Is Enphase destined to be acquired?
Enphase (Nasdaq: ENPH), the Petaluma-based solar microinverter firm, announced solid third-quarter financial results with a record revenue of $60.8 million, up 36 percent year-over-year, at a record gross margin of 26.8 percent.
Despite record highs in quarterly revenue and margin, the price of Enphase shares has dropped to historic lows. The stock is trading at $2.66 per share today, down from highs earlier this year of $9.57. The market cap of the company is a bit above $100 million -- which gives the company a ratio of market cap to annual sales (~$200 million in 2012) of roughly 0.5.
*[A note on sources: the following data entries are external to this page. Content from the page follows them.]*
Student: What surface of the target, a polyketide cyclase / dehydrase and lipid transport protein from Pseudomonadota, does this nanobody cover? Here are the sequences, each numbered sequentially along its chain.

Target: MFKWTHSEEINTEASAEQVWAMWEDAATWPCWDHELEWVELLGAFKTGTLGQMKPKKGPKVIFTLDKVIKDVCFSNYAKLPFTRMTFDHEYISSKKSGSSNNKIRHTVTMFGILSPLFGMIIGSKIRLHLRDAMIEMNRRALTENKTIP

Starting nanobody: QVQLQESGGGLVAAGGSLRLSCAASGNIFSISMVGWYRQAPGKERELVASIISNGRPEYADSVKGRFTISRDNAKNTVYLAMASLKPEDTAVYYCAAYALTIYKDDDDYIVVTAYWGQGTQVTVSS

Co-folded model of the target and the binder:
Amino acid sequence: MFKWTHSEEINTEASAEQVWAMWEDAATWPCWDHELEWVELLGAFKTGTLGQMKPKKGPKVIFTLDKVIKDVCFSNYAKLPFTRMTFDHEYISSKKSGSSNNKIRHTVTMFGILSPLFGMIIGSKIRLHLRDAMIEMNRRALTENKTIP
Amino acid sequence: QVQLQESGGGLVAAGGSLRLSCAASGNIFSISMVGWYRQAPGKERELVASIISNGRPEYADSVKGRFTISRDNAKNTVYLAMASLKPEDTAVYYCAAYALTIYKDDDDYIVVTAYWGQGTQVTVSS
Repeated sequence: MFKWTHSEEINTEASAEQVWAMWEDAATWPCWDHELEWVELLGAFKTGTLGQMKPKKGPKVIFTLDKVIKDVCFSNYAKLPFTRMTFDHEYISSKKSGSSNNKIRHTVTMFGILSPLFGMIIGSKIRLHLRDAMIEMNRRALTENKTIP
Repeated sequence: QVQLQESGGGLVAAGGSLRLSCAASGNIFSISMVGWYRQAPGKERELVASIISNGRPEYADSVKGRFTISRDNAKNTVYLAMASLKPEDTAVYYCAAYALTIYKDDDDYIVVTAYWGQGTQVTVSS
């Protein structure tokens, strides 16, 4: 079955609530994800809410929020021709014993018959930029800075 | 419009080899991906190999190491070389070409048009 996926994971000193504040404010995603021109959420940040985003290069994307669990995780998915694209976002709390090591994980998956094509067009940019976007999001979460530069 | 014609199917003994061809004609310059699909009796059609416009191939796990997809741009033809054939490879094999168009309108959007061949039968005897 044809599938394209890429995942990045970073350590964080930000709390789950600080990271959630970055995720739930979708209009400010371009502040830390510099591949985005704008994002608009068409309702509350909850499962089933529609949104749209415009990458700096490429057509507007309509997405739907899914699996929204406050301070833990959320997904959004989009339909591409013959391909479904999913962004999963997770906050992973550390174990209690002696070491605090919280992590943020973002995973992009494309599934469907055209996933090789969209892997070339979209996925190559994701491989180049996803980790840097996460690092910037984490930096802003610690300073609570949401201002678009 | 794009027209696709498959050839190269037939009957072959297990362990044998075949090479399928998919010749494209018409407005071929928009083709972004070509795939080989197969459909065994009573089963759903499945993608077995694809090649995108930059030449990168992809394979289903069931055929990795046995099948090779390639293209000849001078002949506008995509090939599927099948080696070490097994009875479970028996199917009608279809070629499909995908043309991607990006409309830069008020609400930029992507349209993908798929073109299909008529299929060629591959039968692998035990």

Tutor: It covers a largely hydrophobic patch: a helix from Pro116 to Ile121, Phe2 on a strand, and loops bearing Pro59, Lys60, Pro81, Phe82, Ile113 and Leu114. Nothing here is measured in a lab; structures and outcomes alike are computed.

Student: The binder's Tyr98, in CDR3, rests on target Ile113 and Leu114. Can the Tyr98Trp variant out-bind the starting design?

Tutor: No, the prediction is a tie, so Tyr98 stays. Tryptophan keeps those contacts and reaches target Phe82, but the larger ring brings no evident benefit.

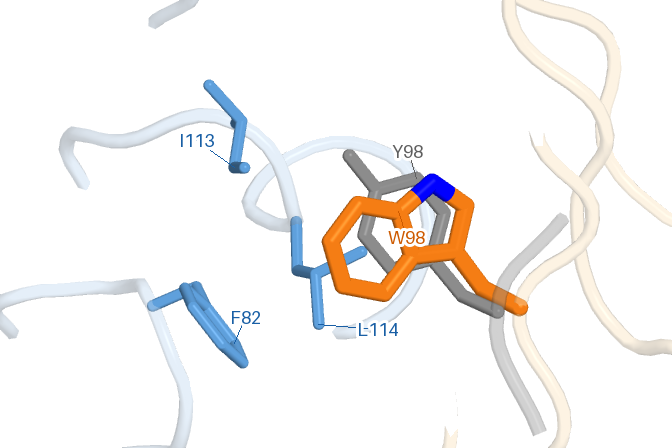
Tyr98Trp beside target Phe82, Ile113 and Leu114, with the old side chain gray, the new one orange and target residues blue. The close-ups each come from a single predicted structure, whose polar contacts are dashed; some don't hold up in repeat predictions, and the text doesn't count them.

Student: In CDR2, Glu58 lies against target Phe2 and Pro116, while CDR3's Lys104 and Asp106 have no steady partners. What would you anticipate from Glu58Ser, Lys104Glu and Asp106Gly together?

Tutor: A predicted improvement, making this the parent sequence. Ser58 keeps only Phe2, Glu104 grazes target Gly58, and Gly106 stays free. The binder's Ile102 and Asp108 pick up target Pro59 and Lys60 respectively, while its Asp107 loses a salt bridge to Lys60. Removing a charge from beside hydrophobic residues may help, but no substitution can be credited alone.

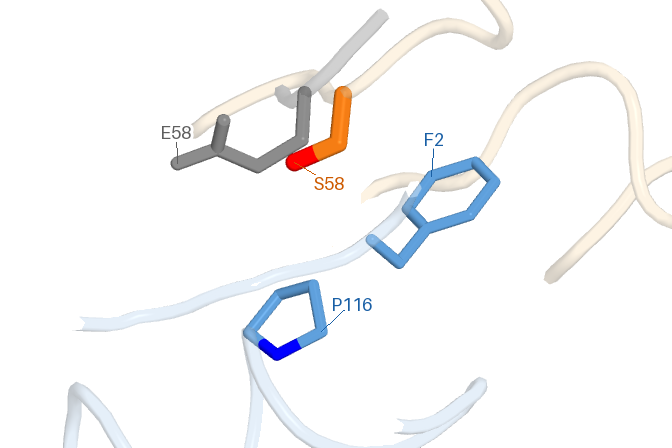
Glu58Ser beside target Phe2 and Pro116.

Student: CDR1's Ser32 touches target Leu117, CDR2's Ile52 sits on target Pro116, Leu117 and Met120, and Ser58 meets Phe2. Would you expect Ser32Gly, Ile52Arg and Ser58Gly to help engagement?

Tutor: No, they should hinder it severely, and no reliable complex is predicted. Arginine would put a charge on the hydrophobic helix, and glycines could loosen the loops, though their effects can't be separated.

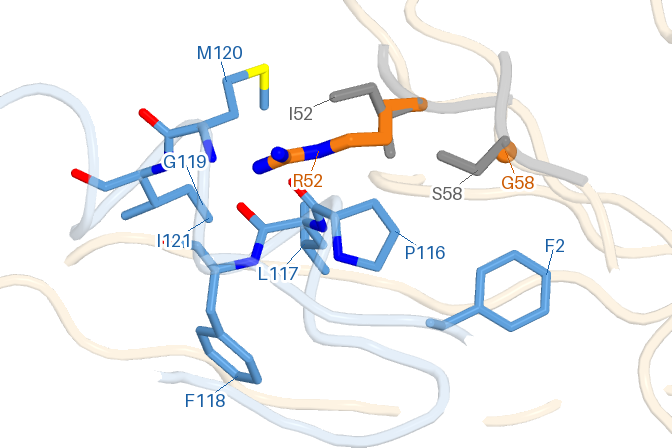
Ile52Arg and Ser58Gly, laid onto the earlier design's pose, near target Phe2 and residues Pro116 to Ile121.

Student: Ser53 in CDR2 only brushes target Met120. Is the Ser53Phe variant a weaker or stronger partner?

Enphase has done most everything a VC-funded startup is supposed to do. The company innovated and essentially created the microinverter market, ramped fast and sharply gained market share along with growing margins, counter to the rest of thesolarindustry. The firm was able to make it to public markets (albeit at a lower than expected price), unlike other solar firms which have had to pull their IPOs, go bankrupt or sell themselves to Asian conglomerates at fire-sale prices (BrightSource, Solyndra, Q.Cells, MiaSole, HelioVolt, Ascent, Solibro, etc.).
Central inverter firms like SMA and Power-One have announced layoffs, while SatCon, one of the North American market leaders, just declared bankruptcy. Microinverter aspirant Enecsys just had some layoffs, according to comments yesterday from the firm's CEO.
Despite Enphase being more electronics company than solar cell firm, despite having some Moore's law forces on its side -- the market treats it like any other solar firm (brutally) and leaves it weighed down by the current malaise of the over-capacity solar industry.
Enphase sold 431,000 of its microinverters in the third quarter, but lost $8.9 million. Losses in the second quarter were $11.4 million. Enphase looks for Q4 to be between $52 million and $57 million and for gross margin to be 26.5 percent to 28.0 percent. Enphase also announced that it was accessing new and larger credit facilities.
MJ Shiao, GTM Research's inverter analyst, notes that Enphase continues to push costs down incrementally while keeping its ASP from falling as much as central inverter prices. But Q4 guidance is down from Q3, and Q1 tends to be seasonally low. So timing for profitability is still, optimistically, a few quarters away.
Which means that the stock price may stay in its current range. And it also might make Enphase a potential acquisition target that can be bought below book price and be accruable to the bottom line within a few quarters.
So who has the wallet and will to buy Enphase?
An Asian conglomerate or inverter manufacturer -- such as Chint, Samsung, AUO, SunGrow, or LG -- looking to enter the U.S. market?
Who are we missing as potential acquirer for this young, growing, but beleaguered solar firm?